(MATERIAL FOR THIS EXERCISE begins)

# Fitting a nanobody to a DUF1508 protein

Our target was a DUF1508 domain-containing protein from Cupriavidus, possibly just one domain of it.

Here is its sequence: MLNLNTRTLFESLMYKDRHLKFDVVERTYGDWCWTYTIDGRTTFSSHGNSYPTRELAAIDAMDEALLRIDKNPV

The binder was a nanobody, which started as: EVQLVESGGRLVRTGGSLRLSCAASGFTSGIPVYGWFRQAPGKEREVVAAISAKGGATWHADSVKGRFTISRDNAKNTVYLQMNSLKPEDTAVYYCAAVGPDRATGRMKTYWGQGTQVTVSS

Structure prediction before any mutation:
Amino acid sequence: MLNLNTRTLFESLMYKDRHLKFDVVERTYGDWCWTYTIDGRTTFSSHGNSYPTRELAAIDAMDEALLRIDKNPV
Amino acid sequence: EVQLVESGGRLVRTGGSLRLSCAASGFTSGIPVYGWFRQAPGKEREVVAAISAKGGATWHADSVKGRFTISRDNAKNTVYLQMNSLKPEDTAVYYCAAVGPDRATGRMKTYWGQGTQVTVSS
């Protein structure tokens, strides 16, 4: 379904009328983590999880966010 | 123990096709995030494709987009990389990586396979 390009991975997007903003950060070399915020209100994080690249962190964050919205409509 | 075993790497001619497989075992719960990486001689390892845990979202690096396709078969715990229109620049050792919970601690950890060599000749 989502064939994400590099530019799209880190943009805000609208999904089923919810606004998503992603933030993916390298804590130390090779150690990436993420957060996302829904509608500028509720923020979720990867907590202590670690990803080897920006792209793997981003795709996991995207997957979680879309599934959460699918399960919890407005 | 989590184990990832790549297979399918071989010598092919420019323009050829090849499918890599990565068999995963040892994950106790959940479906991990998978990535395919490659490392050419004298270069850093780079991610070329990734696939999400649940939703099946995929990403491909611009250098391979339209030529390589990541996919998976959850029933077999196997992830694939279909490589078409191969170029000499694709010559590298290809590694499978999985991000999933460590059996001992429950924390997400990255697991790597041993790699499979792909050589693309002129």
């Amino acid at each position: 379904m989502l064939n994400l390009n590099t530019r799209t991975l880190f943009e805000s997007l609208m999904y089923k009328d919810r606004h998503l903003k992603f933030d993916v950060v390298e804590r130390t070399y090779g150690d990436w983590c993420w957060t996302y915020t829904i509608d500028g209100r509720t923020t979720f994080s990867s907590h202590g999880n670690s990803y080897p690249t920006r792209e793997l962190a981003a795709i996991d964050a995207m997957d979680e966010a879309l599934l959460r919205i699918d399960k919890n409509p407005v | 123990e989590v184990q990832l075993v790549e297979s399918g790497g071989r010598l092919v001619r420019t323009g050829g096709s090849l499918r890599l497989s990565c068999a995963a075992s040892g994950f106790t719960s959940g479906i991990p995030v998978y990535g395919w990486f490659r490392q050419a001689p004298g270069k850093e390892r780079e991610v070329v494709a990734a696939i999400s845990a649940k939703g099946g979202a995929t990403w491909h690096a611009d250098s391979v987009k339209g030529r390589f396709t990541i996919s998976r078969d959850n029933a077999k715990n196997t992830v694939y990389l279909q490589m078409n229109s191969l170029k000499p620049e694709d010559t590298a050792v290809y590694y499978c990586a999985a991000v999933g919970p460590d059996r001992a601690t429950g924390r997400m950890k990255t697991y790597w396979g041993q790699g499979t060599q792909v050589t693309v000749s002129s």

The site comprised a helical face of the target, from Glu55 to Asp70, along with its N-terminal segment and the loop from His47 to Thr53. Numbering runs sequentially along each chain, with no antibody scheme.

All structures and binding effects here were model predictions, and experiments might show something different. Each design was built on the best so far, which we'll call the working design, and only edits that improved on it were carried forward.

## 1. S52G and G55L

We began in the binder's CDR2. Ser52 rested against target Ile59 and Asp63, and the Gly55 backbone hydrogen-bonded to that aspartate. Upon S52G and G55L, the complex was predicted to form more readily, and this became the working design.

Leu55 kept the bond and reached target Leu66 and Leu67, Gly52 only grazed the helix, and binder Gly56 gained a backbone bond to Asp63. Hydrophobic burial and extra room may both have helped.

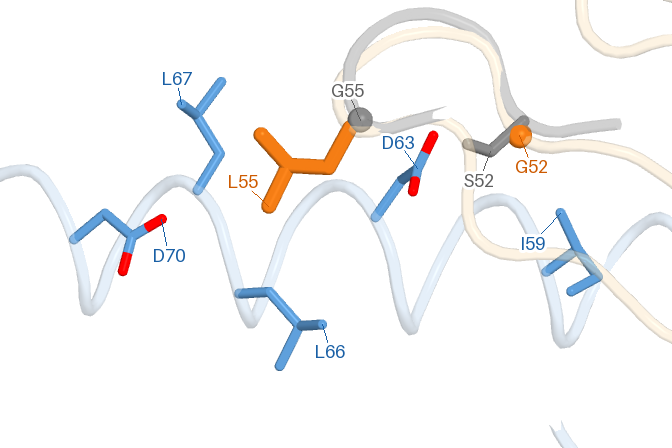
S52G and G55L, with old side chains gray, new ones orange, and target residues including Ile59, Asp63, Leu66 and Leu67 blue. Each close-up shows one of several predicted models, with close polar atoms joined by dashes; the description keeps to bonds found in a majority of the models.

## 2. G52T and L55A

(MATERIAL FOR THIS EXERCISE ends)

## ABOUT THIS TASK
Whenever a line includes the word "sequence", pull it out of the entries.

## TASK OUTPUT
Here is its sequence: MLNLNTRTLFESLMYKDRHLKFDVVERTYGDWCWTYTIDGRTTFSSHGNSYPTRELAAIDAMDEALLRIDKNPV
Amino acid sequence: MLNLNTRTLFESLMYKDRHLKFDVVERTYGDWCWTYTIDGRTTFSSHGNSYPTRELAAIDAMDEALLRIDKNPV
Amino acid sequence: EVQLVESGGRLVRTGGSLRLSCAASGFTSGIPVYGWFRQAPGKEREVVAAISAKGGATWHADSVKGRFTISRDNAKNTVYLQMNSLKPEDTAVYYCAAVGPDRATGRMKTYWGQGTQVTVSS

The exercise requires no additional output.